The other issue we’ve been having whilst he’s been at mainstream Prep is toileting……….. he just hasn’t been going at all! He often waits until he’s desperate for a wee before he’ll go so we prompt him every so often to go, try for a wee and his ECDP teachers also remind him so no problems on a Monday or Tuesday. I spoke with his Prep teacher about it and she told me that she has been reminding him every lunchtime to “go to the toilet, wash your hands and get your lunchbag”……….(take note of her words) Far too many instructions all in one go for J bless him. When I asked him why he hadn’t been for a wee he replied, (Miss C never told me to, she said I had to wash my hands!”. *sigh* So had another conversation with her Friday morning about how it would be better if she gave one instruction at a time and made it clear that he had to go to the toilet, (for a wee) and then remind him to wash his hands afterwards. Finally yesterday he actually had a wee at school so he didn’t have belly ache and he wasn’t bursting to go when we got home. I’m hoping this continues, once he’s been doing it for a couple of weeks he’ll get used to the routine and will (hopefully) just do it automatically…………..only time will tell.
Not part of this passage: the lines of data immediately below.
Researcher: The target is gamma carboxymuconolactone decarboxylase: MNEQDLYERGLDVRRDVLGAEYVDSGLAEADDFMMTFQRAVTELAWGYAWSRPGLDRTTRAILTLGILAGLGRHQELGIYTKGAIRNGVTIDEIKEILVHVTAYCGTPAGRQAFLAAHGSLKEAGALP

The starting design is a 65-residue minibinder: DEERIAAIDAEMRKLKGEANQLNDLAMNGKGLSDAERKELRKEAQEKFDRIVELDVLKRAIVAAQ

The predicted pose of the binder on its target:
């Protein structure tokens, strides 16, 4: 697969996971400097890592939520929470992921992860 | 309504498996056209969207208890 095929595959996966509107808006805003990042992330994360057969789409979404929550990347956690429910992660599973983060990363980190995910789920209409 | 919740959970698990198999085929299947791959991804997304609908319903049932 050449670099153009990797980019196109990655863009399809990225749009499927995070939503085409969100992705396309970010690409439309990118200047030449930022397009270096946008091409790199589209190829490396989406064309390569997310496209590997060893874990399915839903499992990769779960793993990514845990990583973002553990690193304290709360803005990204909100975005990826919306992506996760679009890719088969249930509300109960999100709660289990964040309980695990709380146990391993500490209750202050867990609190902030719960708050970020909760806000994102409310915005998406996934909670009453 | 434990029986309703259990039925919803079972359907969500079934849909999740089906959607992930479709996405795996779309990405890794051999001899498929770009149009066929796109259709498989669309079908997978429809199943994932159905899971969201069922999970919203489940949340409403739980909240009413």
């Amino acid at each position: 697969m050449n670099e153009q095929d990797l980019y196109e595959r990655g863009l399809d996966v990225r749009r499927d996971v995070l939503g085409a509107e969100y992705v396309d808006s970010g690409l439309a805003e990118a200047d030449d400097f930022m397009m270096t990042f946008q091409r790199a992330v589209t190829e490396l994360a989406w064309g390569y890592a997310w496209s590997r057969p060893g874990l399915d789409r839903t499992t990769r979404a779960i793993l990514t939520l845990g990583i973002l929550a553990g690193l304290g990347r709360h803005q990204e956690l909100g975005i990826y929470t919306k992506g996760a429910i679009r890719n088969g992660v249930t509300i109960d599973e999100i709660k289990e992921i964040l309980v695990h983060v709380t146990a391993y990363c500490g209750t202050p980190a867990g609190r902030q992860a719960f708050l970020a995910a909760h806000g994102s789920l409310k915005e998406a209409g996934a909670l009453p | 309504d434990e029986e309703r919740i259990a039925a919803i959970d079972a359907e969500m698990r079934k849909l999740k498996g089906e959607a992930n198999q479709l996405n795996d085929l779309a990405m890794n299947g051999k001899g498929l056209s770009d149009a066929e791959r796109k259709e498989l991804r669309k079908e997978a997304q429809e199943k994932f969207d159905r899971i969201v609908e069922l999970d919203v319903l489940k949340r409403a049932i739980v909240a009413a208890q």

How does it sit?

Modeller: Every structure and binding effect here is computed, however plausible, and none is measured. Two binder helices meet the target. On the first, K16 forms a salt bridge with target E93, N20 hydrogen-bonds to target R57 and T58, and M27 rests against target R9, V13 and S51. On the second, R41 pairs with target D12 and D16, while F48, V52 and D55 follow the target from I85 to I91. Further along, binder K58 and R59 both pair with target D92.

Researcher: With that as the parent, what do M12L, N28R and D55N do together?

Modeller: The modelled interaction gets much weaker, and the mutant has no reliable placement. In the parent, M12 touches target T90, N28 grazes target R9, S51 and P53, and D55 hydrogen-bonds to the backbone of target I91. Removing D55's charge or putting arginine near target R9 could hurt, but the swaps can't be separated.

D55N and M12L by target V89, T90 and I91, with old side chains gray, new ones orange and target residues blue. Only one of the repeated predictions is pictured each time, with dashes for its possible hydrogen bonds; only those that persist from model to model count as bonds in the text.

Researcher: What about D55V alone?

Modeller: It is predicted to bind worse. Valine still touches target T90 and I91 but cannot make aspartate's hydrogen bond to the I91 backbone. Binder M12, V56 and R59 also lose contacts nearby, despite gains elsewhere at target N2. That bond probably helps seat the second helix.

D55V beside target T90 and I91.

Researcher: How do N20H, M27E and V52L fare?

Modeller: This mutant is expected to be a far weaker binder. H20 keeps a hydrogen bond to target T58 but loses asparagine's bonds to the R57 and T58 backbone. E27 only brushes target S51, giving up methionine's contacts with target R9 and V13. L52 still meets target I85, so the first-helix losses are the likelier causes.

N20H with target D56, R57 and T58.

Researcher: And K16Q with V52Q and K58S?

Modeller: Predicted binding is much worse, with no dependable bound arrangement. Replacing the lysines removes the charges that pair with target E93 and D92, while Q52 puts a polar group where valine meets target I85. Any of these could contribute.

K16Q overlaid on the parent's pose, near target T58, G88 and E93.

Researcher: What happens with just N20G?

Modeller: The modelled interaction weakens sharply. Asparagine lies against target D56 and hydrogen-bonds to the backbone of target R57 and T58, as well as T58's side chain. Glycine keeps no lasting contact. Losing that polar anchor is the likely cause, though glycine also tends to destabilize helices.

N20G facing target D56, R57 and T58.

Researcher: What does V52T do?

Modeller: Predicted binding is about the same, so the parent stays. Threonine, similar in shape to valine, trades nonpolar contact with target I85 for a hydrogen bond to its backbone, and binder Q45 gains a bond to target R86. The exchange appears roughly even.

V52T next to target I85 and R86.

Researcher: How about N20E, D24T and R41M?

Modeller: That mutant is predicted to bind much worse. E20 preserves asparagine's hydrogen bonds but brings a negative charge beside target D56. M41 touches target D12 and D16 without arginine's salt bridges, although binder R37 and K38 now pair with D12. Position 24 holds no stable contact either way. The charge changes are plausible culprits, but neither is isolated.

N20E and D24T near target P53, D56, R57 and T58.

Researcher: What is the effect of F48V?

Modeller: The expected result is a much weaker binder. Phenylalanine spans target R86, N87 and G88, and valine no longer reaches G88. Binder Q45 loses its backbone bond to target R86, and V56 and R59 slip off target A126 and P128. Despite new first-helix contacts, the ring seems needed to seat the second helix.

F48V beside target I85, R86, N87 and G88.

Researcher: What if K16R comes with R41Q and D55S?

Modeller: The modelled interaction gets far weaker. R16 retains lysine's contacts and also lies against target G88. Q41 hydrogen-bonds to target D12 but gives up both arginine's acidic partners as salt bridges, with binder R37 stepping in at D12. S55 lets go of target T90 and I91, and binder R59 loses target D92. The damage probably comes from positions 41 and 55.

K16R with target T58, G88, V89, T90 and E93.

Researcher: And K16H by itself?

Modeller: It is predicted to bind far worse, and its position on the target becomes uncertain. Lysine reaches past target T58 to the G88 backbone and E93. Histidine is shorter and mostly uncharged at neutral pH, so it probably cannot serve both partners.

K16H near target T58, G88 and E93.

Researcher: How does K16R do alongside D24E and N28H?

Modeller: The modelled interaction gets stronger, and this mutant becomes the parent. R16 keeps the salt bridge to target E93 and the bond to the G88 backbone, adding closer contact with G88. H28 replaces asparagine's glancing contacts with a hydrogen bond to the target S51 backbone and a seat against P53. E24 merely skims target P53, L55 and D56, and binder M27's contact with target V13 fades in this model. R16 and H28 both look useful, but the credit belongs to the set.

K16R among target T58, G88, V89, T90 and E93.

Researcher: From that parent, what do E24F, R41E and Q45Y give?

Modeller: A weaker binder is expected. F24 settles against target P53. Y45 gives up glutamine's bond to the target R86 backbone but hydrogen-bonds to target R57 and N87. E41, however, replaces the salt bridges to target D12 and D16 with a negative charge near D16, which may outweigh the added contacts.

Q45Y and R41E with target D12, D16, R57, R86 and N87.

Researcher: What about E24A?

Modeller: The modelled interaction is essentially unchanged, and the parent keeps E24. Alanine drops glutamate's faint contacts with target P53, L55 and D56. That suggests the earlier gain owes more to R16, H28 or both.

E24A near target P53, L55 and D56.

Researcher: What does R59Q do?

Overall he’s coping so incredibly well whilst at school but out of school is such a different story. I wonder will it always be like this? Will it pass once he finally gets settled and then start again next year?
I get why his behaviour is the way it is, I really do……. I get that he trying so hard to be “good” in school and to be like all the other kids and I understand that once he leaves school he’s with Mum (and Dad) again so he feels he can just release everything he’s been trying to control all day because he knows we love him unconditionally and it doesn’t matter what he throws at us (literally, it was the office chair this morning!), we’ll always be there. You see I do, I really do get it but that doesn’t mean I don’t wish it was a little easier. I love him and even with the constant meltdowns I love every minute that I spend with him but over the past 2 weeks I’ve started missing some of the fun we had together before school began.